You feel the heat before you smell it. Before you hear it. If you were to close your eyes right now, you can almost picture a family enjoying their last meal. You turn your head and you are almost right.

It could be a family, indeed, but this is definitely not their last meal. They will never ever have a final meal unless you kill them. Grab that knife in your pocket and make its new home in their skulls. You start walking toward them and tell yourself you are dissecting your prey before finishing them off.

Your unlaced boots crunch on glass and plastic, but you are invisible. One even glances at you, her flesh nearly melting off her face, then goes back to her feast.

You can see above their hunched bodies now. A girl lays bare, spread open, cut up by their teeth and hands and nails. She lays there waiting to be completed. Waiting for you.

When you laid your sister in the river, you imagined all the ways your life could have gone, all the lives you could’ve lived instead. You think of her now as you watch her spitting image prone.

You think she was a sister too. That in this life, she died protecting hers, telling her to run and run and run in the woods beyond and never look back. She saw the group of hungry animals, already devouring her with their eyes, and made her decision before she can blink.

There is a gap between the creatures, as if their circle isn’t whole without you. You drop to your knees just to look closer.

Awareness hides under your ribs and your palms lay flat on her open stomach.

You eat the body of Christ and you drink his blood as wine and you repent and repent and repent.

Your memories overflow as they flash in front of your eyes. No, they are not your memories. The backstory you created was far from true.

You were abandoned, running through the forest as your group left you in your sleep. You went to bed under the stars to laughter and drinking. Opening your eyes to blinding sunlight, only the earth greeted you. The dead appeared much faster than their loyalty ever would. It was too late once you tripped on a rock.

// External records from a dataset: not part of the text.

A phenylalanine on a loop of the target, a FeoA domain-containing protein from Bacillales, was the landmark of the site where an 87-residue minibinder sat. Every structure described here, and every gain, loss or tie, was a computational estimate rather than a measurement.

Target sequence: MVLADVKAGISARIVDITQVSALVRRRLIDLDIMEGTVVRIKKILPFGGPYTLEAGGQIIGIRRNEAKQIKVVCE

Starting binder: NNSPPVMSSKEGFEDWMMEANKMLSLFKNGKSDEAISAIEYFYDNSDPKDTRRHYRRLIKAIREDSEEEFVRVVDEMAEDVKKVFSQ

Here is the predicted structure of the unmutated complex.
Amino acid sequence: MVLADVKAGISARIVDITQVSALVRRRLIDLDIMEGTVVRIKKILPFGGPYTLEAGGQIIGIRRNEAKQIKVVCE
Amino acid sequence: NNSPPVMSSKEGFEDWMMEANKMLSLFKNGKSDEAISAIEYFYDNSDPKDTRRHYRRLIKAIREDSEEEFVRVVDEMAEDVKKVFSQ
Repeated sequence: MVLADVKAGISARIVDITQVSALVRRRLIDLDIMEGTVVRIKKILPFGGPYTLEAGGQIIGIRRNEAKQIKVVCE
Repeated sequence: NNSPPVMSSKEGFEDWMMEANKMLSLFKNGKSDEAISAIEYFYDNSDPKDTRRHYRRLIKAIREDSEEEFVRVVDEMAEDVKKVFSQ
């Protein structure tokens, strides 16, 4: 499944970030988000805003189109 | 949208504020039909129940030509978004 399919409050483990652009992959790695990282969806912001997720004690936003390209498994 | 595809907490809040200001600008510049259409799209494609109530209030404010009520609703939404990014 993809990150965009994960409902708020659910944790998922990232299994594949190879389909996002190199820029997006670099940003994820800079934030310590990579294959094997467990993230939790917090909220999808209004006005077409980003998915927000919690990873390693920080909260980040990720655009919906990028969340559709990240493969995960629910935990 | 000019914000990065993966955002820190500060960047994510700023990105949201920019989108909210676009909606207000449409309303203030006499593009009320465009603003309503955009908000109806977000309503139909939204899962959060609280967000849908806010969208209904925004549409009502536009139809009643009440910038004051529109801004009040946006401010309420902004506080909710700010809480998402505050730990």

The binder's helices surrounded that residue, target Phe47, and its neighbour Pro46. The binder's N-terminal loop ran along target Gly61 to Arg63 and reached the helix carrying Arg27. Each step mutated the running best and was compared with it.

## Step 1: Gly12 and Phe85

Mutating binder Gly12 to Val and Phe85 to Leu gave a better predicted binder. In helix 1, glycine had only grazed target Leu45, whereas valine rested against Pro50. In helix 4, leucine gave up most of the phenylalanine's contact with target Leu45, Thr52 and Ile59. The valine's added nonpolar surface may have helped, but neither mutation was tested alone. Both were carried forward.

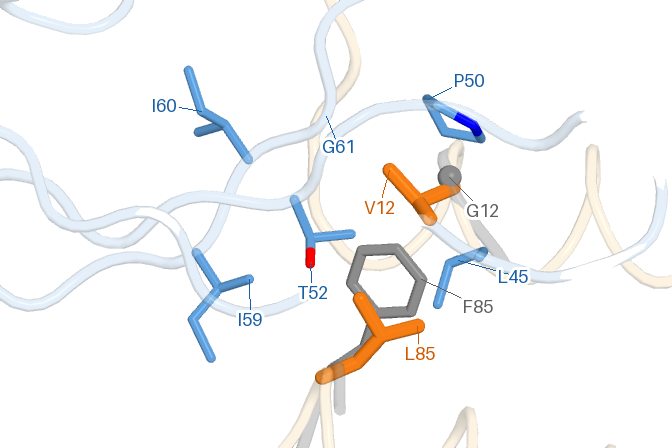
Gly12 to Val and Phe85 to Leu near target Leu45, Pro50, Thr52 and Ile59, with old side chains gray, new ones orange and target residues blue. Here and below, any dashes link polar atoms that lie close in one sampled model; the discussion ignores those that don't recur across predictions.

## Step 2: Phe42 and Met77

You blink your dry eyes to find her covering your hands, dripping down your chin.

Looking up at the sky, you search for your sister, but the moon isn’t out and the stars are nowhere to be seen. Little Ivy, you can almost hear. Growing so fast, but so unwanted. 

She can’t watch you now. For once, your hunger is deeper than hers.

A tide with no shore. You recall the one important lesson you were taught. Bodies drop, helpless, in its wake. If only to satiate itself.